От этих слов Юити передернуло. Он чувствовал, что только чудом ребенок Ясуко оказался девочкой. Юноша ласково сжал плечо Минору. В этом мятежном духе, который был скрыт за мягкими мальчишескими щёками Минору и за его чистой улыбкой, Юити почему-то обычно находил успокоение для своего, по существу, беспокойного характера. В результате их симпатии укрепляли чувственную связь между ними, которая, в свою очередь, взращивала самый существенный, самый порядочный элемент их отношений – дружбу. Богатое воображение мальчика давало юноше почву для сомнений и подстегивало его собственное воображение. Таким образом, даже Юити погрузился в детские мечты. Однажды, к примеру, он не спал всю ночь, серьезно представляя, что отправляется в экспедицию в верховья Амазонки.
Когда стало совсем поздно, они пошли к лодочному причалу на берегу напротив Токийского театра, намереваясь прогуляться на лодке. Все лодки стояли на якоре, свет в будке у лодочного причала был выключен, а на двери висел замок. Ничего не оставалось, как усесться на досках причала и курить. Театр на противоположном берегу был закрыт. Театр Симбаси по другую сторону моста справа был тоже закрыт. В воде не отражалось никакого света. Казалось, с этой темной спокойной поверхности больше не поднимается тепло, сохранившееся от жаркого дня.
Минору потер лоб.
– Смотри, у меня потница! – Он продемонстрировал Юити едва заметное покраснение на коже. Этот мальчик показывал все своему возлюбленному: тетрадки, рубашки, книжки, носки – любую новую вещь.
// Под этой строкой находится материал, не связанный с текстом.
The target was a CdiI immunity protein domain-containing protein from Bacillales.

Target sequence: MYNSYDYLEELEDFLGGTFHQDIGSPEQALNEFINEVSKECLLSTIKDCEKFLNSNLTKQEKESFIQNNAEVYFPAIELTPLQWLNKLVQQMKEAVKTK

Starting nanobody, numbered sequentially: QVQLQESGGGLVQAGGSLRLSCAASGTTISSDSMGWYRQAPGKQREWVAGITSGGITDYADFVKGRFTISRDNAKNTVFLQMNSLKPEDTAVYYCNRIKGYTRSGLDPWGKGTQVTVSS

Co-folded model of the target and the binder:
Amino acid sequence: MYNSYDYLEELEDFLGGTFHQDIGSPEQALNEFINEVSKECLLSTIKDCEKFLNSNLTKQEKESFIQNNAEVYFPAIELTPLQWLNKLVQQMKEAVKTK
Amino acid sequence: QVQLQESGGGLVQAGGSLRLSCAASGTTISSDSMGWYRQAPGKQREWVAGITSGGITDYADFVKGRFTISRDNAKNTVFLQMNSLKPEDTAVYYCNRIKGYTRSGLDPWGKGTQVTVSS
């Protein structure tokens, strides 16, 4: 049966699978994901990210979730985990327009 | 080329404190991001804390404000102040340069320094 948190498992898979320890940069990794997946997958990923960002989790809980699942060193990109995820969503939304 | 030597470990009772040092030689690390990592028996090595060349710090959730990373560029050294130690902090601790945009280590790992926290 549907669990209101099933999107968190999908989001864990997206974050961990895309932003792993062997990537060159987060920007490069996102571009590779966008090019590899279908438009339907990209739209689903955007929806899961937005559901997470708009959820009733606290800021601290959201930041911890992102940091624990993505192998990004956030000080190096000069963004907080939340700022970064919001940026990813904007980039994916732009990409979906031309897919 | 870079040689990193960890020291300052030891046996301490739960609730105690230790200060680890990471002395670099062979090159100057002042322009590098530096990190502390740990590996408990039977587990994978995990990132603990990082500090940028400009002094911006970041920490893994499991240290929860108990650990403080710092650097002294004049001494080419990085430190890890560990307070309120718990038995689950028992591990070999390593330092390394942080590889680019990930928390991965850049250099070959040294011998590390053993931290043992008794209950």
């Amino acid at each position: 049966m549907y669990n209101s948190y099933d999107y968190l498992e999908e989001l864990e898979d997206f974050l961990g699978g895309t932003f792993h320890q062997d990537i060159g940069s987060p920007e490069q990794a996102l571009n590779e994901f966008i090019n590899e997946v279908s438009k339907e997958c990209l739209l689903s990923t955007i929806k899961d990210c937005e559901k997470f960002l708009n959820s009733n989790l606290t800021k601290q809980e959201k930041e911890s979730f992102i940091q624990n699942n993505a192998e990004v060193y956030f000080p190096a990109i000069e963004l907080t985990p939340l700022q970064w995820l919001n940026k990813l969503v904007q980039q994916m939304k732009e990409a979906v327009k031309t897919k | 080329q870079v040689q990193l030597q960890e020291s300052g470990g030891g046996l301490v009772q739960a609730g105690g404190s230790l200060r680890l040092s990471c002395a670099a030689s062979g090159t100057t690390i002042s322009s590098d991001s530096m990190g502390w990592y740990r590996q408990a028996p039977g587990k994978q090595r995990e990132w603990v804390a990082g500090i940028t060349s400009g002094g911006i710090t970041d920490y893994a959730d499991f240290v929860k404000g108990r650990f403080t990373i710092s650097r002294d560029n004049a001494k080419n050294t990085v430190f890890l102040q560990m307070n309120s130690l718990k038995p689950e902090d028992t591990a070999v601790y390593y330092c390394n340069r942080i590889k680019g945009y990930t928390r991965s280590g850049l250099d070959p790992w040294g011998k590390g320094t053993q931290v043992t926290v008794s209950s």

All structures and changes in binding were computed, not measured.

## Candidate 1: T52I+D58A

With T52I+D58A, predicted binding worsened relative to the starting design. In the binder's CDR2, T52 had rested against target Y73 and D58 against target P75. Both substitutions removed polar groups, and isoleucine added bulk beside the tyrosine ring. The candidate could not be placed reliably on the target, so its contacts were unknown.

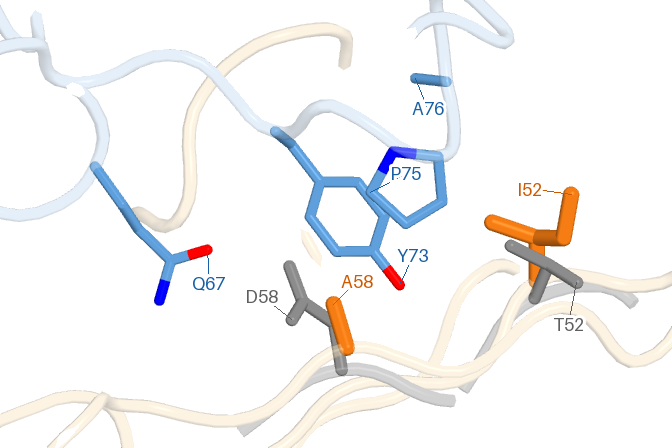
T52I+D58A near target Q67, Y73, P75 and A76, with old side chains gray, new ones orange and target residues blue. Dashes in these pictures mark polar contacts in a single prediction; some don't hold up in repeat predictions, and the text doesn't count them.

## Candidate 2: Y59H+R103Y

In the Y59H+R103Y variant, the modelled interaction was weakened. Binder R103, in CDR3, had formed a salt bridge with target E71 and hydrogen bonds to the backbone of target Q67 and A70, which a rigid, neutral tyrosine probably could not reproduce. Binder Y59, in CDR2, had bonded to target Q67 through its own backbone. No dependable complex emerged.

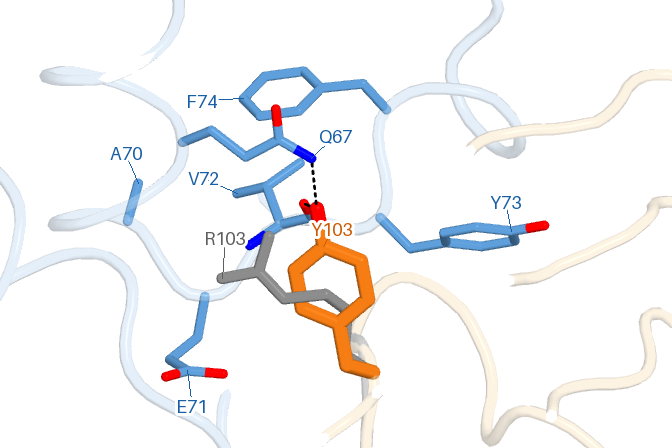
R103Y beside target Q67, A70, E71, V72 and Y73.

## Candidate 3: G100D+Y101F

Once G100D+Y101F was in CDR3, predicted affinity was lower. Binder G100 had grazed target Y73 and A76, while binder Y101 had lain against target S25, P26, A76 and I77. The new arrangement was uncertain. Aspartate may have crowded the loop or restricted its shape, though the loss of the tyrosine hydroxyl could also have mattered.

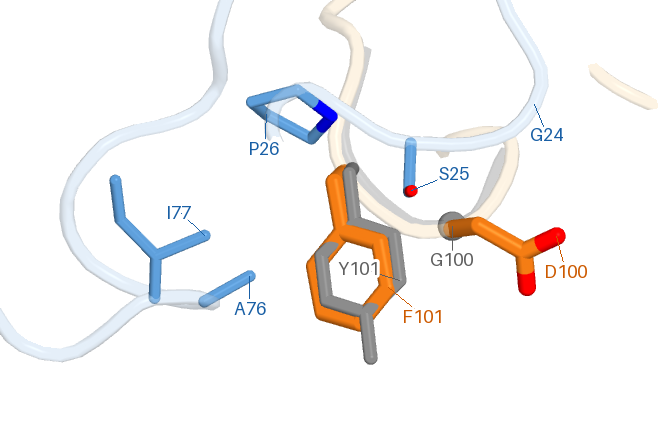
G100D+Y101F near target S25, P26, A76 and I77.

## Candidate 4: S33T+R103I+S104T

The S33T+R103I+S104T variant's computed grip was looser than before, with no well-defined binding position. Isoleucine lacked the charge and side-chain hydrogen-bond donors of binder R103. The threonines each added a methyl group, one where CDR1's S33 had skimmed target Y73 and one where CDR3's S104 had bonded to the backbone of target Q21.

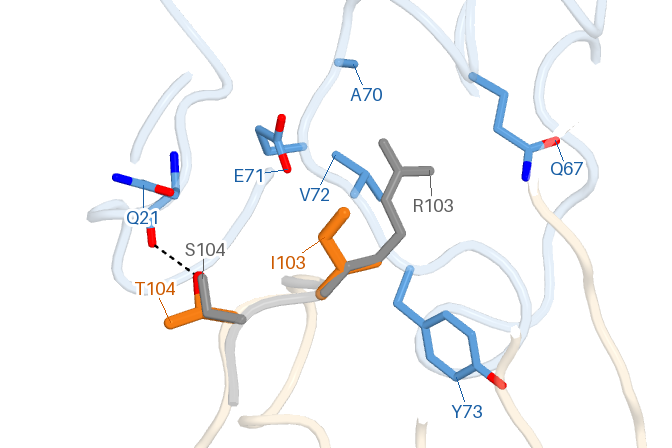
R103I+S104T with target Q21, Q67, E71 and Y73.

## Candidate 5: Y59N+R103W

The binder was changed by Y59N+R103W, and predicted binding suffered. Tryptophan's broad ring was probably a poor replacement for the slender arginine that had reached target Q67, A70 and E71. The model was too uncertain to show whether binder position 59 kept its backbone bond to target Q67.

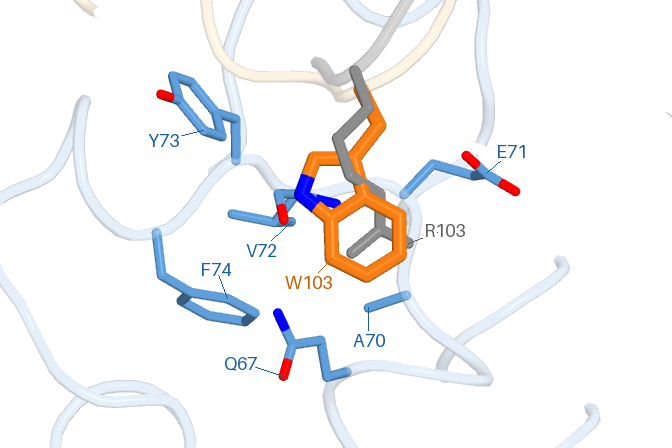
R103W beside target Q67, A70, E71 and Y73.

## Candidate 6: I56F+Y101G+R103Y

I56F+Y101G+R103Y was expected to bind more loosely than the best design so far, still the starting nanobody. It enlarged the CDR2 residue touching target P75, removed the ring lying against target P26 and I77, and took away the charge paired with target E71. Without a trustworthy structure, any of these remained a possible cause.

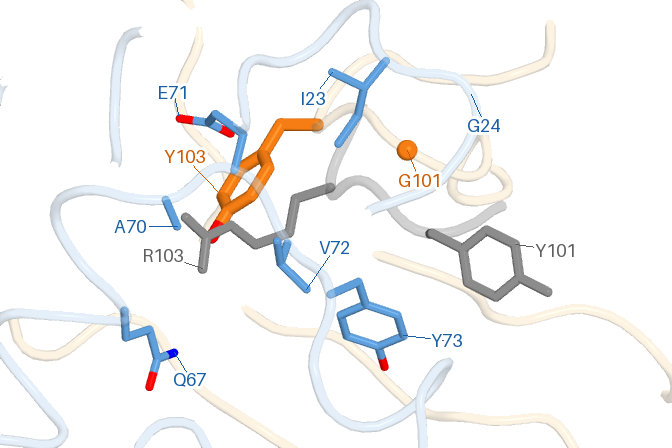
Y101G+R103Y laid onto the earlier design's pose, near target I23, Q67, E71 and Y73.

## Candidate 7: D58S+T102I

Неожиданно Минору расхохотался. Юити посмотрел на темную тропинку вдоль реки рядом с Токийским театром, узнать, что так его рассмешило. Какой-то старик в наряде для купания упал с велосипеда. Видимо, он неудачно приземлился и никак не мог подняться на йоги.
– Милое дело, ездить на велосипеде в его-то возрасте! Жаль, что он не упал прямо в реку!
Юити не мог избавиться от мысли, что Минору во многом похож на него.
– Должно быть, ты живешь с постоянным другом. Как тебе удается задерживаться так поздно и выходить сухим из воды?
– Полагаю, его слабое место в том, что он меня любит. И в придачу он усыновил меня. Это законно.
В слове «законно», произнесенном устами этого мальчика, было что-то вызывающее смех. Минору продолжал:
– Догадываюсь, что у тебя тоже есть постоянный друг.
– Да, но он всего лишь старик.
– Я пойду и убью этого старика.
– Ничего не выйдет. Он из тех, кто не умирает, когда его убивают.
– Почему, ну почему всем красивым, молодым, веселым парням приходится быть пленником кого-то?
– Так удобнее.
– Они покупают тебе одежду и дают тебе деньги. И ты привязываешься к ним, хотя их ненавидишь.
Высказавшись, мальчик набрал в рот слюны и смачно плюнул в реку.
Юити обнял Минору за талию. Затем он приблизил губы к щеке мальчика и поцеловал его.
– Это ужасно, – сказал Минору, отвечая на его поцелуй. – Ты целуешь меня, и у меня наступает эрекция. И тогда я совсем не хочу идти домой.
Через некоторое время Минору воскликнул:
– Ой, цикада!
Тишину, последовавшую после того, как трамвай прогрохотал, проезжая через мост, разорвал успокоительный, затейливый звук ночной цикады. В этой местности было не много зелени. Цикада, должно быть, случайно попала сюда из какого-то парка. Она летела низко над поверхностью реки, затем полетела на свет фонарей на мосту справа, где вились ночные бабочки – медведицы.